Мы с Птицыным тут же забыли бы о нашем разговоре, но его пришлось вспомнить очень скоро — через несколько дней. Дело в том, что другой мой давний друг, Удинцев Борис Дмитриевич, зашёл к маме и сказал, что он был по делам у писателя Пришвина и тот ищет себе сотрудника по изучению и приведению в порядок многолетних его дневников. Он ищет человека, которому можно довериться в наше время. Мой друг рекомендовал меня.
— Пришвин...— стала вспоминать я. И тут у меня перед глазами возник затрёпанный томик, принесённый мне как-то в Сибири мужем: вспомнился олень с человеческими глазами... камень-сердце, дрожащий от морского прибоя на берегу океана, как живое человеческое сердце, белое облако на небе, похожее на лебединую грудь... Больше я ничего не знала об этом человеке.
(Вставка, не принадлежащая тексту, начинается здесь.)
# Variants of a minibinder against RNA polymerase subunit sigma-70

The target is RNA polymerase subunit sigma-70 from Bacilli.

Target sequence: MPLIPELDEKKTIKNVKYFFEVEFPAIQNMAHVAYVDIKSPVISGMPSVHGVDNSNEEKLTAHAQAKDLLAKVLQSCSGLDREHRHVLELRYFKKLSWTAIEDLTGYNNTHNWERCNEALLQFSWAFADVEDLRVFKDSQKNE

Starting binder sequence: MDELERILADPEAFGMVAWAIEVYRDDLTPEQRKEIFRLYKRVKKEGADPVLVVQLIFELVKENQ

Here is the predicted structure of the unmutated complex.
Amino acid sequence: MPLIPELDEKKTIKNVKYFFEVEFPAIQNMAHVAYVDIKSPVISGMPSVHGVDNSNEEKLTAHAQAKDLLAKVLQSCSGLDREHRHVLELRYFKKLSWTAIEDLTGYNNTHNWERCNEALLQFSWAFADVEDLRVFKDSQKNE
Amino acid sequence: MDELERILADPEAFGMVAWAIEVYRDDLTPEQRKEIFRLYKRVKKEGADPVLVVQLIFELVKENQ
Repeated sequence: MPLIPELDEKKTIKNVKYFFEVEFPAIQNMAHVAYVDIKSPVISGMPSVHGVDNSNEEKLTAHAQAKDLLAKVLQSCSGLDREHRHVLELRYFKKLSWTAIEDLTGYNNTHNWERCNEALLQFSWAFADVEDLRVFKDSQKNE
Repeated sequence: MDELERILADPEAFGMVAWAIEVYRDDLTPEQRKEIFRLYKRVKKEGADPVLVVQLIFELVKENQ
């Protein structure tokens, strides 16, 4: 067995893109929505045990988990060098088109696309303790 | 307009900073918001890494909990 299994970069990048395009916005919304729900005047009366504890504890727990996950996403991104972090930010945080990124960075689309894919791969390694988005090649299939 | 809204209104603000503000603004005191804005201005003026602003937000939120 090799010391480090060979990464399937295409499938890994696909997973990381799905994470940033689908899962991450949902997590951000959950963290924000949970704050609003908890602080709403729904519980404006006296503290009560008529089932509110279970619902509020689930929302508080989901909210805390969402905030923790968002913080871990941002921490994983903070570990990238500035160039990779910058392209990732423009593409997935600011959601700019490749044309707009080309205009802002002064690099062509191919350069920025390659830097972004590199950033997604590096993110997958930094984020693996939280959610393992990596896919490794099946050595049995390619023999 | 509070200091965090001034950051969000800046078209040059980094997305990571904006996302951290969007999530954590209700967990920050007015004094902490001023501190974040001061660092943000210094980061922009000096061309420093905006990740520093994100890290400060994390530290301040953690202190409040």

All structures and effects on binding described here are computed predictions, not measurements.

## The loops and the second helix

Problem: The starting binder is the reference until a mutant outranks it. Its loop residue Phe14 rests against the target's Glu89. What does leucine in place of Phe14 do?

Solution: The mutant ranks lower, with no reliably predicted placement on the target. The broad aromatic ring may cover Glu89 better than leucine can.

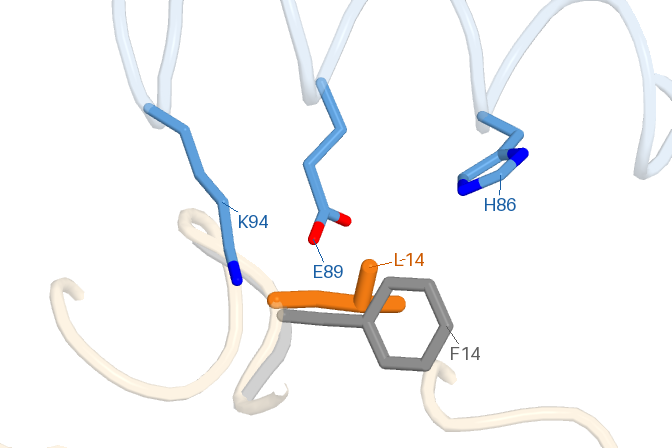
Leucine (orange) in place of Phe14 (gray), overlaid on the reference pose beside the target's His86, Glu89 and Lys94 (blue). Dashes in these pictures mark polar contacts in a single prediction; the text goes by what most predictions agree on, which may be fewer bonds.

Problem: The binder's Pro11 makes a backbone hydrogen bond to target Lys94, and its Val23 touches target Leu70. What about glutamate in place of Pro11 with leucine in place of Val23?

— А какой он? — спросила я.
— Годами почти старик, но очень бодрый, я бы сказал — моложавый человек. Он не похож ни на кого, интересный, но непонятный.
— А где он живёт, этот Пришвин?
— В доме писателей, напротив Третьяковской галереи, — ответил мне мой друг. — Я дам вам знать, когда Пришвин позовёт вас для переговоров.
Шли дни, недели. Пришвин молчал, молчал и мой друг. Было ясно, что интересная работа прошла мимо меня. Дневник писателя объясняет причину молчанья. Записи в нём, как и всякая поэзия, не поддаются пересказу. Говоря же прозой — в душе писателя и в доме его происходила в эти дни короткая (по его словам) «репетиция» драмы, в которой судьбе будет угодно наделить меня главной ролью.
Если б знать, решилась ли бы я пойти навстречу такой «судьбе»? Так спрашиваю я себя сейчас и, по совести, не могу прямо ответить.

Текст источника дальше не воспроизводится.